When he straightened, they smiled fully, as they had not earlier.
"I feel as married as I'll ever feel," she said.
"So do I. Now let's go do it for everybody else."
It was, to the surprise of many, one of the most modest weddings ever held at First Methodist. Some expected luminaries from the recording industry to sing at the ceremony. Instead, only the First Methodist choir sang, directed by Mrs. Atherton, who was back as their leader. Some expected an entire chorus line of attendants, but there were only two. Some expected the attendants to be both male and female. But tradition was shot to the four winds when Casey Kronek and Mary McPhail, smiling fit to kill, each walked up the aisle solo. And when the bride appeared, everyone craned around, supposing she'd be decked out in several thousand dollars' worth of wedding finery shaped like a mushroom cloud. Instead she wore the simple white dress and the simpler ring of girlish flowers in her hair.
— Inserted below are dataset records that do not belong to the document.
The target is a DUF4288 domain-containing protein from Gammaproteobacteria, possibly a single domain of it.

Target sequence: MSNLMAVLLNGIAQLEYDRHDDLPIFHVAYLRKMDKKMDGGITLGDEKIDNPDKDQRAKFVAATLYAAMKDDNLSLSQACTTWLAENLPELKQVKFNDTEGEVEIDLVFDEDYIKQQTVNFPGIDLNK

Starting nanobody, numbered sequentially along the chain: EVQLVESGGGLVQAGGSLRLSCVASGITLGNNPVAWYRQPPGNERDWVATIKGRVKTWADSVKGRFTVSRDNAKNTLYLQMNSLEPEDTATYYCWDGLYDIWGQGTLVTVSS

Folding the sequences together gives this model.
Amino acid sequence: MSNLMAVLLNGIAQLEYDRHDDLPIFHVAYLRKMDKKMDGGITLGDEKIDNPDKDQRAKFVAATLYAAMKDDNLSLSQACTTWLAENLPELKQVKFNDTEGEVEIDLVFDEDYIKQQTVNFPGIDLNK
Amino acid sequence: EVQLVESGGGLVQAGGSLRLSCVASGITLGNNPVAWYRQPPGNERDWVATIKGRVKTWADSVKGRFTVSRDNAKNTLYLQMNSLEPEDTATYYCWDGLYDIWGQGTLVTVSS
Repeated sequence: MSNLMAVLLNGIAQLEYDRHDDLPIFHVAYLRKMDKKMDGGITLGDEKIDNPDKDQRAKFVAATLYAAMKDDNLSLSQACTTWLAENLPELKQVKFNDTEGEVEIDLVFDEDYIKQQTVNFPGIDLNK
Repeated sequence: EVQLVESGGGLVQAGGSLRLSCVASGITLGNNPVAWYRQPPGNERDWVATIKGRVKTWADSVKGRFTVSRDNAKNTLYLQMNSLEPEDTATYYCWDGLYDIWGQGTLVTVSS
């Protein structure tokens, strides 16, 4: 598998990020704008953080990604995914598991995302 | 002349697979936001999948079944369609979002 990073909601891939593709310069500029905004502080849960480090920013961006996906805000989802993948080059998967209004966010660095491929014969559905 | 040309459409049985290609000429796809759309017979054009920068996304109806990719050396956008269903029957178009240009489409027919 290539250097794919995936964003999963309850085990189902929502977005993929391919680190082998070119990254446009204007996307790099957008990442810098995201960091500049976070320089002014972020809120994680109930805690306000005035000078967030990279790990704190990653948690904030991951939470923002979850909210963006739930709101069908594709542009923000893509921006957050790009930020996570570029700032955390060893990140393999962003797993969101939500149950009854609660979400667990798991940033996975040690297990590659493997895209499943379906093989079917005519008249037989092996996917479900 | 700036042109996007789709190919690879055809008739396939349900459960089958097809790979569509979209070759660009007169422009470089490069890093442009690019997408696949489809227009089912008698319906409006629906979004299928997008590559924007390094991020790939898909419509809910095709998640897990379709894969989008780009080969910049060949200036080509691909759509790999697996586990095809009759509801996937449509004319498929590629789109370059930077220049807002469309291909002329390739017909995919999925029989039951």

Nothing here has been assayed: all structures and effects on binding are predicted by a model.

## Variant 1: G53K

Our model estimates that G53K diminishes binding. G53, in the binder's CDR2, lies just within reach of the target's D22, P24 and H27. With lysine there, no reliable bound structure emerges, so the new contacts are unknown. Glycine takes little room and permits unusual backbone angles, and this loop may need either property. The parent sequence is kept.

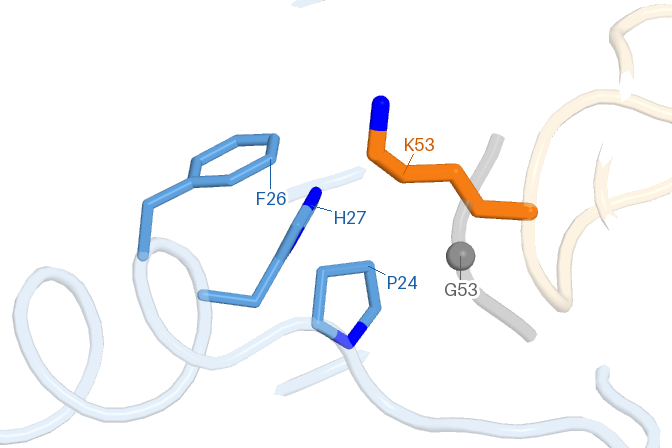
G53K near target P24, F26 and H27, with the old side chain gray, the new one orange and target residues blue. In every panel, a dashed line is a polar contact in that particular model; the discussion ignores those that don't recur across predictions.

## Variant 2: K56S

She smiled at Kenny all the way up the aisle. He was waiting at the chancel with Reverend Giddings, and when Giddings asked, "Who gives this woman to be married to this man," Mary answered first.
"I do."
Followed by Casey, "And I do."
Though smiles were exchanged behind them, and a soft ripple of amusement lifted from the congregation, everyone thought, how perfect that these two should give their public blessings to this match, because everyone in that church knew how Kenny doted on Mary, and took care of her, and how she'd practically been a grandma to the girl since Casey's own grandma had died. And who but the famous Tess McPhail would have had the temerity to have two women as attendants at her wedding and get by with it? She spurned tradition once again at the traditional giving of the roses. Normally the parents of the nuptials couple received them. But while Kenny gave one to Mary, Tess gave one to Casey, and as their cheeks touched, most eyes in the house got misty.